What needs to be done: Locate "LC F94S is shown" in the listing below, then output the line holding it and every line after it, exactly and with nothing else.

Material provided:
# # # # #

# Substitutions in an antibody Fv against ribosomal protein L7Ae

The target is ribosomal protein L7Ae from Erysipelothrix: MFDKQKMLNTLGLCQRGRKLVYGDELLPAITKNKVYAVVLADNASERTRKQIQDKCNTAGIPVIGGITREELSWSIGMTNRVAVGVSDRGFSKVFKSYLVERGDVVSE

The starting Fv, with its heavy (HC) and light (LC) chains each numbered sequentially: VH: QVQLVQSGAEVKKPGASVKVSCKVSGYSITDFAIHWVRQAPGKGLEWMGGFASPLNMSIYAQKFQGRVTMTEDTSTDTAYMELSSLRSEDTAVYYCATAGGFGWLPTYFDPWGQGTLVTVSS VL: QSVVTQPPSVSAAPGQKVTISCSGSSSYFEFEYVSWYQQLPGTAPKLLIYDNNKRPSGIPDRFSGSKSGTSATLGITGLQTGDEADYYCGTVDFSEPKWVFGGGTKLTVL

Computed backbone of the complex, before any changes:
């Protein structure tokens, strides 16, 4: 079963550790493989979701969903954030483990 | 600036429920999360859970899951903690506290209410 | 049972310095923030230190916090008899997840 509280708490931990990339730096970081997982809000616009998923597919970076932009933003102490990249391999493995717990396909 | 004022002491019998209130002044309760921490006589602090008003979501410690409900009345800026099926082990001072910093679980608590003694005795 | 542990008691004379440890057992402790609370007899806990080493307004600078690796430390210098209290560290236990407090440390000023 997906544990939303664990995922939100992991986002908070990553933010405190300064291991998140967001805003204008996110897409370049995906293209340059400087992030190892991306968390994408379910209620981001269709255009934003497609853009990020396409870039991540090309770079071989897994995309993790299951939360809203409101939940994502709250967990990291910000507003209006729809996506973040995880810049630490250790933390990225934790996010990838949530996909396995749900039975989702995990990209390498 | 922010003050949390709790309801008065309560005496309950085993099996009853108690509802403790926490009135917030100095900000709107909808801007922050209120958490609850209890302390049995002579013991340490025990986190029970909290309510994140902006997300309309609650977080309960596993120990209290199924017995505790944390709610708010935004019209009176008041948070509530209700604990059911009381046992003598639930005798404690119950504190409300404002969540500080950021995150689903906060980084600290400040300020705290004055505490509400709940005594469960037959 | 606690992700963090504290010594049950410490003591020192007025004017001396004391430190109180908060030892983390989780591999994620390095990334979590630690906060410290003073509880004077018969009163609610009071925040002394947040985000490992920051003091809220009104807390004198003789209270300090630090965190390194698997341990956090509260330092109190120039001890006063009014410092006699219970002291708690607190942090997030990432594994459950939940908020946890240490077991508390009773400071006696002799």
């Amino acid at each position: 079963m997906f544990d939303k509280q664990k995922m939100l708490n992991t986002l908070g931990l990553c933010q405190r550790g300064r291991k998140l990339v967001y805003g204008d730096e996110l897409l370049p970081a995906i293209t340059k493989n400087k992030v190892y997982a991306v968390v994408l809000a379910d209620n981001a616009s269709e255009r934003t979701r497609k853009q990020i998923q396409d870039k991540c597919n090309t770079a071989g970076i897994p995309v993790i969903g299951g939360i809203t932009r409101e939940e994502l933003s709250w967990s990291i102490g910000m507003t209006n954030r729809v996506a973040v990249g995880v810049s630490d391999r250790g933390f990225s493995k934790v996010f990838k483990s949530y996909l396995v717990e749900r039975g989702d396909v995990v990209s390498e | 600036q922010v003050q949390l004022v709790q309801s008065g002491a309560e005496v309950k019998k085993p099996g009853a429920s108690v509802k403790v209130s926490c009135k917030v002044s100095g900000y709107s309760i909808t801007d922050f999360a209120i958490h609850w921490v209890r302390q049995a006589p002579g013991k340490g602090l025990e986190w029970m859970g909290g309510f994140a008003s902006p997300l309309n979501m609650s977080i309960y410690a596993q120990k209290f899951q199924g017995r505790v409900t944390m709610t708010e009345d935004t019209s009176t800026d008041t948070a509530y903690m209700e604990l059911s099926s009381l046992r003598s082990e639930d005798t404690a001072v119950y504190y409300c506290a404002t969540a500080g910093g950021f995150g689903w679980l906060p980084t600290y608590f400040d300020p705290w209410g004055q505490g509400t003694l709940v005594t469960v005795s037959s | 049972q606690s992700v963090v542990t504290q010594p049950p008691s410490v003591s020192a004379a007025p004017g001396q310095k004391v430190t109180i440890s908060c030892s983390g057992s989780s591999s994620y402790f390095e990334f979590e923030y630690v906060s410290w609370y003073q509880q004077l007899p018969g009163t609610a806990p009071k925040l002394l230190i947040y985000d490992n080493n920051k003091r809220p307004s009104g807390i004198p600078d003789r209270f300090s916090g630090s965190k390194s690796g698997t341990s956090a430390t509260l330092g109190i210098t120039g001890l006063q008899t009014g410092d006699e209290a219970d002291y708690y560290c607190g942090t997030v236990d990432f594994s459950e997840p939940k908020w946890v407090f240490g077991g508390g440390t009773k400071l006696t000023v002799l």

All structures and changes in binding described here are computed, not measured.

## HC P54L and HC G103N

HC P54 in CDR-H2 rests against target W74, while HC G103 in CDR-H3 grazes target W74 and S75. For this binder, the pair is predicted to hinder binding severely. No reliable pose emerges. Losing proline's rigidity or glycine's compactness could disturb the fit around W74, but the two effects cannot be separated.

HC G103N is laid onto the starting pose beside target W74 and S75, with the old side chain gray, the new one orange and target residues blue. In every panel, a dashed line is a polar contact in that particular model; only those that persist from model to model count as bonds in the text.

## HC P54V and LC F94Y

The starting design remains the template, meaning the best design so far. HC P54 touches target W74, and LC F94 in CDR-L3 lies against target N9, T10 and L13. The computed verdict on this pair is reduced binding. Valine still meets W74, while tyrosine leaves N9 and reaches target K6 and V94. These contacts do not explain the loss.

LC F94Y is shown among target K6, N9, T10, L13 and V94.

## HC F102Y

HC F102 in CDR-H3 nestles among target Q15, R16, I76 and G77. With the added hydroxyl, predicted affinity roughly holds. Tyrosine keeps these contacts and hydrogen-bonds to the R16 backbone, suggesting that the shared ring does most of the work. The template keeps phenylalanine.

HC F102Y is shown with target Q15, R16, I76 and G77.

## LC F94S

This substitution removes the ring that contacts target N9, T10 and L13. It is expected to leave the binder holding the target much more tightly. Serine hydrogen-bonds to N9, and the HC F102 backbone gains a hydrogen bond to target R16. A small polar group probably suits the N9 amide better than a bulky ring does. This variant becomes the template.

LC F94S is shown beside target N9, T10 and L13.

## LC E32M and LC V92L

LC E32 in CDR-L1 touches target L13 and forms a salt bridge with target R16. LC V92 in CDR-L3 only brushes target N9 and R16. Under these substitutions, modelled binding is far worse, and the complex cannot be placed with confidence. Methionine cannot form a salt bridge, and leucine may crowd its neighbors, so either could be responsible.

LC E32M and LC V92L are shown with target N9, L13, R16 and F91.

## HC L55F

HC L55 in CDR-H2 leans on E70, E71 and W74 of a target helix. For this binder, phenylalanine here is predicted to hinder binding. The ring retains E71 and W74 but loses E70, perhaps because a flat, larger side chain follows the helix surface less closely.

# # # # #

Answer to the exercise:
LC F94S is shown beside target N9, T10 and L13.

## LC E32M and LC V92L

LC E32 in CDR-L1 touches target L13 and forms a salt bridge with target R16. LC V92 in CDR-L3 only brushes target N9 and R16. Under these substitutions, modelled binding is far worse, and the complex cannot be placed with confidence. Methionine cannot form a salt bridge, and leucine may crowd its neighbors, so either could be responsible.

LC E32M and LC V92L are shown with target N9, L13, R16 and F91.

## HC L55F

HC L55 in CDR-H2 leans on E70, E71 and W74 of a target helix. For this binder, phenylalanine here is predicted to hinder binding. The ring retains E71 and W74 but loses E70, perhaps because a flat, larger side chain follows the helix surface less closely.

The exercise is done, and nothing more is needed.